Material shown: Begin

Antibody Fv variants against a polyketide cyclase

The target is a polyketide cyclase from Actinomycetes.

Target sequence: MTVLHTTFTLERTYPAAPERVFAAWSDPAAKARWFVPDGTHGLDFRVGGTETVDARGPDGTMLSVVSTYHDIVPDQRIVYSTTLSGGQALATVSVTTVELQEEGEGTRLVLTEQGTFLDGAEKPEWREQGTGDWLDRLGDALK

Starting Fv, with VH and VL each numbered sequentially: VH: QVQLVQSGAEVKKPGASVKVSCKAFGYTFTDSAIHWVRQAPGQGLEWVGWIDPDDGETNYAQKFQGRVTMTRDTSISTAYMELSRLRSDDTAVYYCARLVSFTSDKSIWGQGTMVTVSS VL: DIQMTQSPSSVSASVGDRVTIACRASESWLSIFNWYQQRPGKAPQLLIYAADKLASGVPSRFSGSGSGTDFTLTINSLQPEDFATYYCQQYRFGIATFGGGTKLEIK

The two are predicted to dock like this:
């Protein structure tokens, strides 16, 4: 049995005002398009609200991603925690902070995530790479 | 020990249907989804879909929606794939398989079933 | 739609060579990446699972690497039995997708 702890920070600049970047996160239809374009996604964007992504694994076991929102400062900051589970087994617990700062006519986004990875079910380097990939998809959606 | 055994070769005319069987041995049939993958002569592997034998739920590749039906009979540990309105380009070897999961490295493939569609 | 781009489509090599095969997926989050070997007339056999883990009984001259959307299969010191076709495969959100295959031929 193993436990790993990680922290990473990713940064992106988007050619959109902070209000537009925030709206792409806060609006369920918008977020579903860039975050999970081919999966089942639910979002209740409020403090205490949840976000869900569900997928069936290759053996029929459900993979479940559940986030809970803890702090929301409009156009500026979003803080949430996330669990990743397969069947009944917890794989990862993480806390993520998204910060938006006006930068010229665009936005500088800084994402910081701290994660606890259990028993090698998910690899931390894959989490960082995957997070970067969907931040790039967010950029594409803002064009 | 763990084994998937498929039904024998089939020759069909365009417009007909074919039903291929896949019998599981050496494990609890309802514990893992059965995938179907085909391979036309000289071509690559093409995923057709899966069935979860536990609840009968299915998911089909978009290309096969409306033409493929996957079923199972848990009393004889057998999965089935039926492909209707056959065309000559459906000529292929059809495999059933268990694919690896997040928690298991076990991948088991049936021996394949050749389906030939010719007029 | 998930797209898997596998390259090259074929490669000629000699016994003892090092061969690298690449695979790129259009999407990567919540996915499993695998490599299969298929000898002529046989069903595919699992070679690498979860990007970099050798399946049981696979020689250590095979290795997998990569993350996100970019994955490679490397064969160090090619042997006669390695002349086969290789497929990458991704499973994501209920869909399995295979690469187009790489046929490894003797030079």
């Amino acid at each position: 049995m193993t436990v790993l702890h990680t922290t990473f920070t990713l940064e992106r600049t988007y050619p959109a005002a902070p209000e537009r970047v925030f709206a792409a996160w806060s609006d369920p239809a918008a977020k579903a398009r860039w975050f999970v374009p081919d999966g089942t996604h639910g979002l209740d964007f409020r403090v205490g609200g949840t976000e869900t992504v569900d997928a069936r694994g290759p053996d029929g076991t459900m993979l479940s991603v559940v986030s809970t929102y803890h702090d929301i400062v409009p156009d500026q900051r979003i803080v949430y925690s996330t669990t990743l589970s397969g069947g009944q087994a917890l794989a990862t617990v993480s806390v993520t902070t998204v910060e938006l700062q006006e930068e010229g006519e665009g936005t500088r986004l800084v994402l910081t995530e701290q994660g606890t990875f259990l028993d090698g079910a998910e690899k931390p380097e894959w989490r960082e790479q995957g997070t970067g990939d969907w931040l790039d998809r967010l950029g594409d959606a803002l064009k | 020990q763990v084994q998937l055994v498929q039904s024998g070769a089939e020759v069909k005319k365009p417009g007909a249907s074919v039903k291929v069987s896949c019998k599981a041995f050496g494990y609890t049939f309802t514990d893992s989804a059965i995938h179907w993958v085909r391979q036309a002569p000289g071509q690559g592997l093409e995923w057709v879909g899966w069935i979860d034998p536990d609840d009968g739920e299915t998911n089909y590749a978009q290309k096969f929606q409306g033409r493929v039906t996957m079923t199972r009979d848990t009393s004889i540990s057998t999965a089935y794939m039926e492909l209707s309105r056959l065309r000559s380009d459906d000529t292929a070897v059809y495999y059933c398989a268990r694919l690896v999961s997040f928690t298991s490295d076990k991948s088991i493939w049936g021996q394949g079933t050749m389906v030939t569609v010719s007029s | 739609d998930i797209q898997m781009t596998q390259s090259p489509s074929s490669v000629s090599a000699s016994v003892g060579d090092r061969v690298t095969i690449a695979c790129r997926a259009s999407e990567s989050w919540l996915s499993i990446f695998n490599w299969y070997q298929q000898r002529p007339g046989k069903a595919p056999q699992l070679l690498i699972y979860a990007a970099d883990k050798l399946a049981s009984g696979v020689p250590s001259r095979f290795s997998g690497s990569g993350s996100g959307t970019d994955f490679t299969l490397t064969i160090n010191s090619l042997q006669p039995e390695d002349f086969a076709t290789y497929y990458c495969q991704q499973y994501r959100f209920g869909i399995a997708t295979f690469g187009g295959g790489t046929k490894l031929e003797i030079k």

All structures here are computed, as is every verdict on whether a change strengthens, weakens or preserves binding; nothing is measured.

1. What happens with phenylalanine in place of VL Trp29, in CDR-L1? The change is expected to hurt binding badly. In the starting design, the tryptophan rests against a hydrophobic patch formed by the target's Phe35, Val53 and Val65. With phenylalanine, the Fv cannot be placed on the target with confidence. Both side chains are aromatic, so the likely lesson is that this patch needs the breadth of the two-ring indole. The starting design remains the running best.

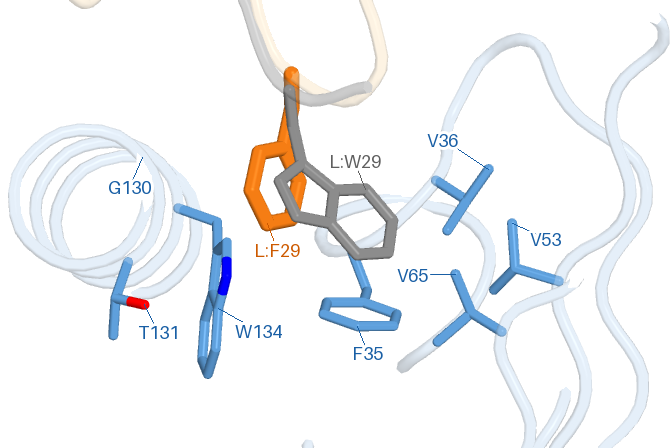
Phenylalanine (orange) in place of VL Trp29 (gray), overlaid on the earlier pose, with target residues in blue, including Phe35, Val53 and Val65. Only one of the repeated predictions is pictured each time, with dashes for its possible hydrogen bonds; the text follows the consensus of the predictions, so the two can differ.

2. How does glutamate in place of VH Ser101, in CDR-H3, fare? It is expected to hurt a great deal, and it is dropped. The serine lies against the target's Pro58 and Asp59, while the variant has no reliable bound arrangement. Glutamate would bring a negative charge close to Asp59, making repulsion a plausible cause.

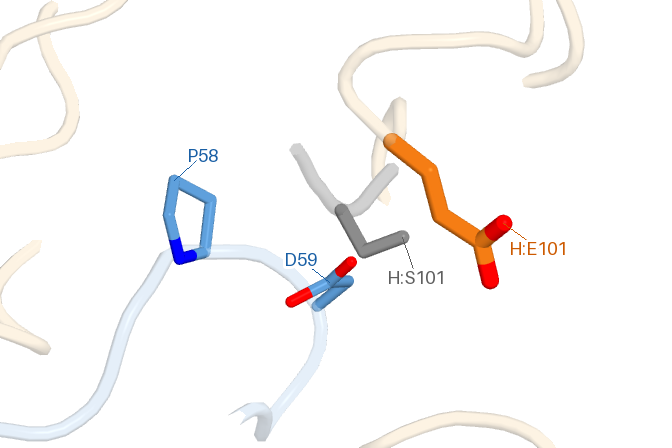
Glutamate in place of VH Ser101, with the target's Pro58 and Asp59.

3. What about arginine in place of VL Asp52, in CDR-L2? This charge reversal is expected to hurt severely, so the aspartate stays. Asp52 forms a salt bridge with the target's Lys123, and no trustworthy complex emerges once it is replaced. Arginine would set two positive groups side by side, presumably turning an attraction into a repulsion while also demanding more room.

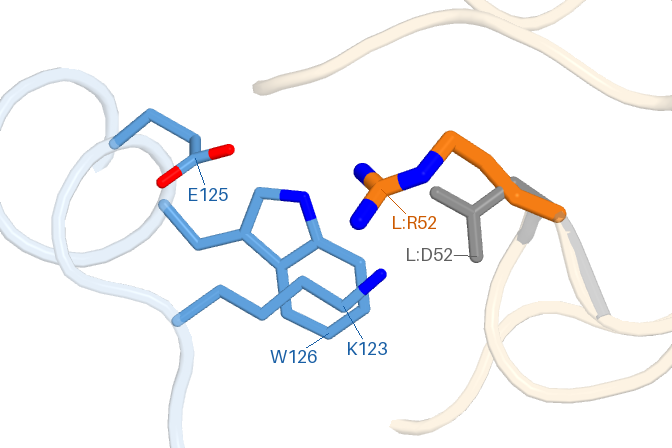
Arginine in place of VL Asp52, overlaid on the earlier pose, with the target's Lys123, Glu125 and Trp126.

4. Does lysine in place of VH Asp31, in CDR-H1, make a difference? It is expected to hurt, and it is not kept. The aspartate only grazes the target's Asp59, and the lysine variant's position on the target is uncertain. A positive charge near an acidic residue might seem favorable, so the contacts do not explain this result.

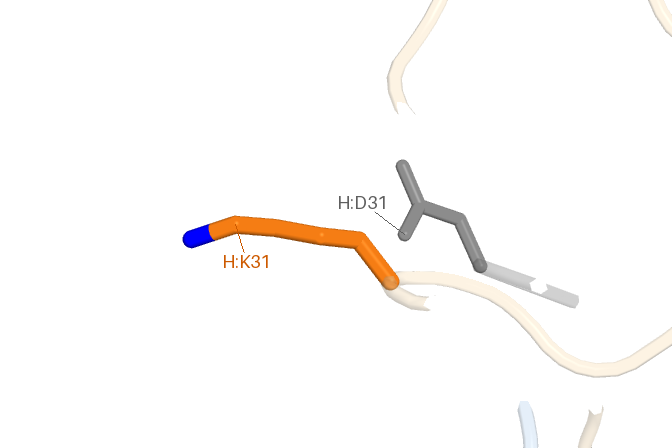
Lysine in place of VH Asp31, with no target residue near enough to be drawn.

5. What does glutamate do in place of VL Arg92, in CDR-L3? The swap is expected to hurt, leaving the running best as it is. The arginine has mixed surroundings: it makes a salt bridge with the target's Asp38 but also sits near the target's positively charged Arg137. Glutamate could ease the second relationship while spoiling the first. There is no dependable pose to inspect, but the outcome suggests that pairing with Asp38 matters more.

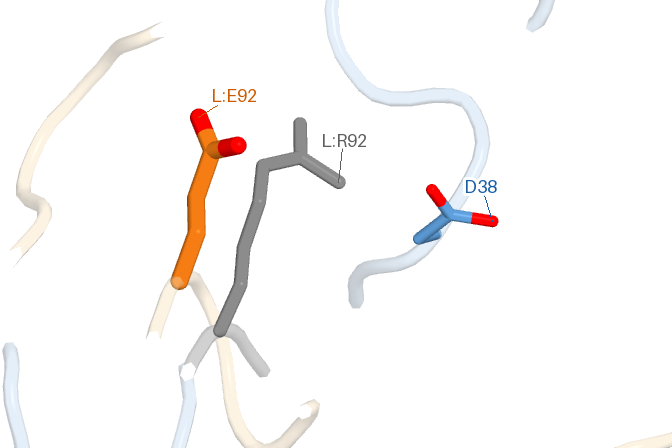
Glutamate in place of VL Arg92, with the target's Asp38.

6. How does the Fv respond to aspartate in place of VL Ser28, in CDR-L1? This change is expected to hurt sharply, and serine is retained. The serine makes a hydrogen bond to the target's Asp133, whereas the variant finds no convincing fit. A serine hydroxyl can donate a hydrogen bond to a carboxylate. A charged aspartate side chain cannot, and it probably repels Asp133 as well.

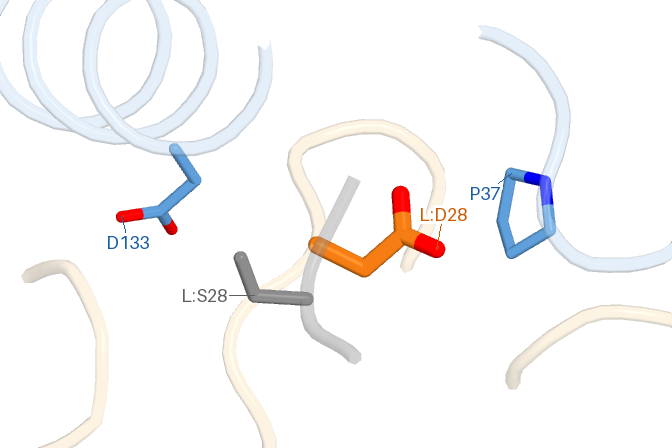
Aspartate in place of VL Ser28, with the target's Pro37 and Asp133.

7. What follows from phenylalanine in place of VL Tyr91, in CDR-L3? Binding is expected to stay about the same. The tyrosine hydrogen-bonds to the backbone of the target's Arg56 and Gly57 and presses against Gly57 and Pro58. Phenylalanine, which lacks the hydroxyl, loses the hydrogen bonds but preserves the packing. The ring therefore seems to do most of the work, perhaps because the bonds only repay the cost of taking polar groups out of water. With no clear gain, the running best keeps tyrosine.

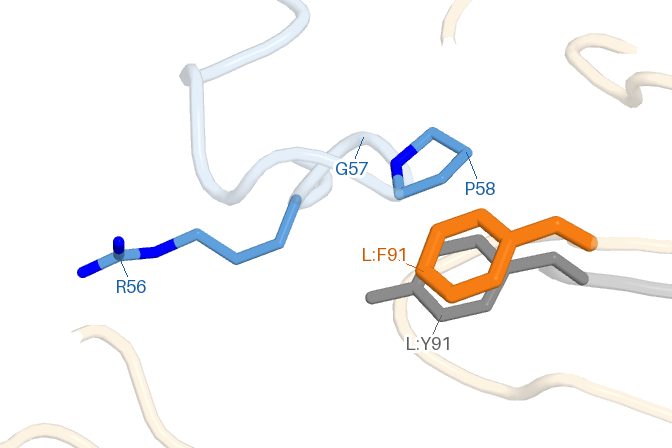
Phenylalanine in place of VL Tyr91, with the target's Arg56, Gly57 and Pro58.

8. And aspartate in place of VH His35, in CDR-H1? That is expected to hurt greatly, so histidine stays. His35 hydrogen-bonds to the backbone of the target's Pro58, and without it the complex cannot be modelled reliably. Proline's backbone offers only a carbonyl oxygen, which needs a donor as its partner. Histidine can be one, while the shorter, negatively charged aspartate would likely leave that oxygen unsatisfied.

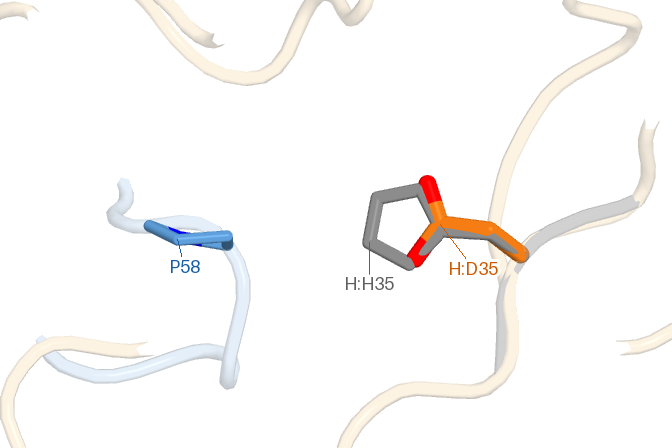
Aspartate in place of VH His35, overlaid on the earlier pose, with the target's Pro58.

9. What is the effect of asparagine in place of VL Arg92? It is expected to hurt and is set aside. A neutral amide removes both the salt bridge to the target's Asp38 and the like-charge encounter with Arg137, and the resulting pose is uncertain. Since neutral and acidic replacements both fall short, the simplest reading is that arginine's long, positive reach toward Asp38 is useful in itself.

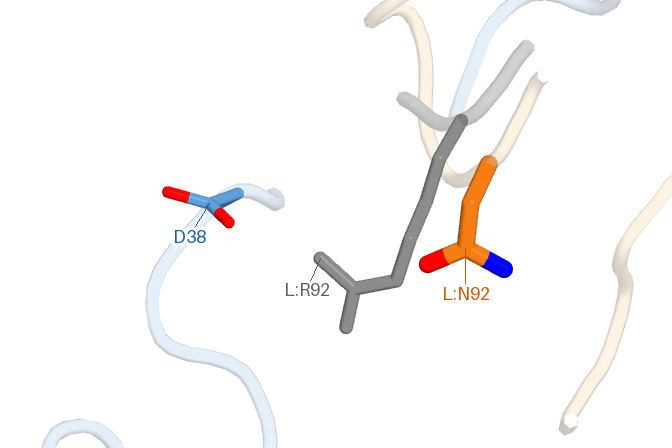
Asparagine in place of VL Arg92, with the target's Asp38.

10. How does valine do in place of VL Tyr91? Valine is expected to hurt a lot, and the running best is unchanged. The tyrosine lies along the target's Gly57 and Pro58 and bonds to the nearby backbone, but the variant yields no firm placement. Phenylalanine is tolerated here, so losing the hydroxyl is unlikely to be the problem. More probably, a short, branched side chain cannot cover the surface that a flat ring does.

Material shown: End

Copy, please, exactly the lines that start at the first line of the data and end at the line containing "The two are", both kept and no others.

Antibody Fv variants against a polyketide cyclase

The target is a polyketide cyclase from Actinomycetes.

Target sequence: MTVLHTTFTLERTYPAAPERVFAAWSDPAAKARWFVPDGTHGLDFRVGGTETVDARGPDGTMLSVVSTYHDIVPDQRIVYSTTLSGGQALATVSVTTVELQEEGEGTRLVLTEQGTFLDGAEKPEWREQGTGDWLDRLGDALK

Starting Fv, with VH and VL each numbered sequentially: VH: QVQLVQSGAEVKKPGASVKVSCKAFGYTFTDSAIHWVRQAPGQGLEWVGWIDPDDGETNYAQKFQGRVTMTRDTSISTAYMELSRLRSDDTAVYYCARLVSFTSDKSIWGQGTMVTVSS VL: DIQMTQSPSSVSASVGDRVTIACRASESWLSIFNWYQQRPGKAPQLLIYAADKLASGVPSRFSGSGSGTDFTLTINSLQPEDFATYYCQQYRFGIATFGGGTKLEIK

The two are predicted to dock like this:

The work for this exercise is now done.